WAWARSING – The Wawarsing Planning Board meeting on September 19 saw multiple public hearings for a range of projects — from solar farms to a food truck.

The meeting began with a quick public hearing on Philip Coombe III's application for a subdivision of property on South Hill Road, east of Black Jack Road. The subdivision is of 130 acres on the upper side of the road and 90 acres on the lower side. The board closed the public hearing, took lead agency and approved the subdivision.

Three solar farm applications were on the agenda — all Cypress Creek-related contracts. The Kamback project had a continuing public hearing, while Reisender Solar and Frog Hollow Solar were new public hearings. The Kamback project is off Sportsman's Road in Napanoch. The Reisender property is on Weiner Road. The Frog Hollow project is at 208 Frog Hollow Road.
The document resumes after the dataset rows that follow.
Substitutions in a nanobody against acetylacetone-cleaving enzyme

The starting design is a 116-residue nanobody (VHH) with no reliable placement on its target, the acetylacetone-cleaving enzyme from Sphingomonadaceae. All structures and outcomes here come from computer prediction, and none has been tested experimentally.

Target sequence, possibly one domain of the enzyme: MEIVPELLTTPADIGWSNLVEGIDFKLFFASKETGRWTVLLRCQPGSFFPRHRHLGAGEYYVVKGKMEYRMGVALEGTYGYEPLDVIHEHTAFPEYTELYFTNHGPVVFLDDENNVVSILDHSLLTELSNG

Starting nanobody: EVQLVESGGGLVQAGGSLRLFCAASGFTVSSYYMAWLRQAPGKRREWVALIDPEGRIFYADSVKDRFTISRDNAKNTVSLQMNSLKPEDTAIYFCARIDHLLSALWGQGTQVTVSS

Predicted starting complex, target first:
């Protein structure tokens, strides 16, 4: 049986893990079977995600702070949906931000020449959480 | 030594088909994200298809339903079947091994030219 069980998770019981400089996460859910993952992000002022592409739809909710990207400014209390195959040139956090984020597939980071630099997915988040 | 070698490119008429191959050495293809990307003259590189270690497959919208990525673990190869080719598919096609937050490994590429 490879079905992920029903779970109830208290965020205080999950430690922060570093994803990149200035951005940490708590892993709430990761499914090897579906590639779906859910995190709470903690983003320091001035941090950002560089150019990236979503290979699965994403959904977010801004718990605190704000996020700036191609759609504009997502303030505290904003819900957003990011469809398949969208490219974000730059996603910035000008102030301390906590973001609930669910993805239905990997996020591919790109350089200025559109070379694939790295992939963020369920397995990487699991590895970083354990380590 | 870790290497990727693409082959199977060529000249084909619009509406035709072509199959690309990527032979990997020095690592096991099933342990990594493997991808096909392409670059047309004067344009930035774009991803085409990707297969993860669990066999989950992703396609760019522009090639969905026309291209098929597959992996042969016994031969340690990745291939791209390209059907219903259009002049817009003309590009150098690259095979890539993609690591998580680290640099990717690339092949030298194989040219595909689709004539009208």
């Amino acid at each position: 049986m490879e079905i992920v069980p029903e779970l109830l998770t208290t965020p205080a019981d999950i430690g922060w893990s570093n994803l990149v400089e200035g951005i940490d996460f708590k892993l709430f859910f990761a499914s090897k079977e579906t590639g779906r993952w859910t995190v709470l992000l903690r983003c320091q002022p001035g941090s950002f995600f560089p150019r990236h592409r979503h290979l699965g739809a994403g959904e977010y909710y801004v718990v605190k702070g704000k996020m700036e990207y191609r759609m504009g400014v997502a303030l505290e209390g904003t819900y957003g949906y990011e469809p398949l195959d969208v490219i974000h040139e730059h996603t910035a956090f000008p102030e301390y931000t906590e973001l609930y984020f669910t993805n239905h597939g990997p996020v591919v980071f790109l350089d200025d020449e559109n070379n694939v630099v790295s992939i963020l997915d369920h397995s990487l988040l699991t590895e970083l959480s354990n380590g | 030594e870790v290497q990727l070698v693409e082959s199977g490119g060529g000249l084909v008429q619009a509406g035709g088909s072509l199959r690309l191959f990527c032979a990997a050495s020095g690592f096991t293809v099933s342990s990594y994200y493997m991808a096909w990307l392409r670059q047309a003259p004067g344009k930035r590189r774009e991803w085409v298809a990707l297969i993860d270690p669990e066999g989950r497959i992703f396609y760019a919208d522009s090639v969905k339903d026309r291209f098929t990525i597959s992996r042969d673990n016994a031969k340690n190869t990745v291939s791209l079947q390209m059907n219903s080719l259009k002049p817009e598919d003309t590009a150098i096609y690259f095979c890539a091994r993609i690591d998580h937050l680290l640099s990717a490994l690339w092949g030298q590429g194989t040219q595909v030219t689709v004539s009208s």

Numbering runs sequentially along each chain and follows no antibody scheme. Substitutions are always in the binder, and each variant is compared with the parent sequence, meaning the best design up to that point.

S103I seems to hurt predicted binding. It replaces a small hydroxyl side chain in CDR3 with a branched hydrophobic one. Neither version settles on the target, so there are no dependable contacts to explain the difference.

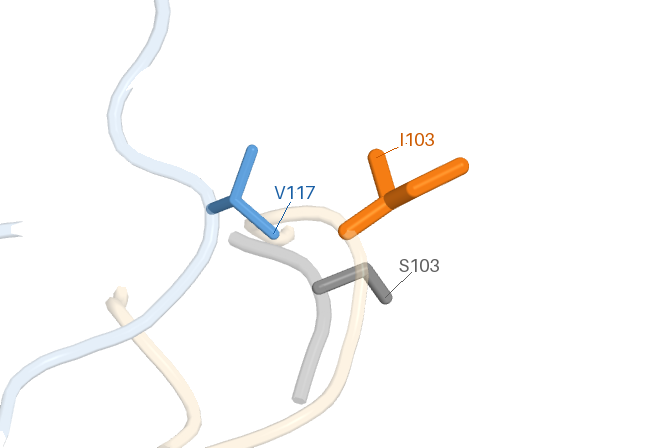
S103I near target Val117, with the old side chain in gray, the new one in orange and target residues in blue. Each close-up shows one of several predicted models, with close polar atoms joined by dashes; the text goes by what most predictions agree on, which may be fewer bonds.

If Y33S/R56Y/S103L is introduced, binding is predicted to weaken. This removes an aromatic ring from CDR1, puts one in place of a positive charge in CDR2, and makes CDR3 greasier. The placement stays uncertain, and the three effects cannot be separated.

Cypress Creek representatives will be meeting with Ulster County Planning to discuss comments and a negative review. All are for solar arrays which will feed electricity into the grid maintained by Central Hudson. There are visual surveys being undertaken to ascertain that the arrays will not be visible from surrounding roads. All three public hearings will continue to October. Planning Board Chair James Dolaway said that in relation to the Frog Hollow project he would like to see the applicant clean up the old swimming pool and junk now disfiguring the view of the property from the road. The application by Carmen Oquendo and Eric Abraham for a food truck, titled "Carmen's Sabor Latino" on the corner of Clinton Avenue and Route 209 (next to Ricke Len's Country Restaurant), sparked a long discussion during their public hearing. A neighboring businessman, who owns the strip mall on the Walmart site, was concerned that a "trailer" would not look good in that area. Abraham sought to reassure him, and the board, that while it would be a trailer, it would be an attractive, 24-foot-long trailer permanently placed on the site. It would go on a concrete slab and be skirted and decorated in an attractive way. He added that this was just the beginning, and that eventually, they would probably seek to construct a permanent, concrete building on the site for their restaurant.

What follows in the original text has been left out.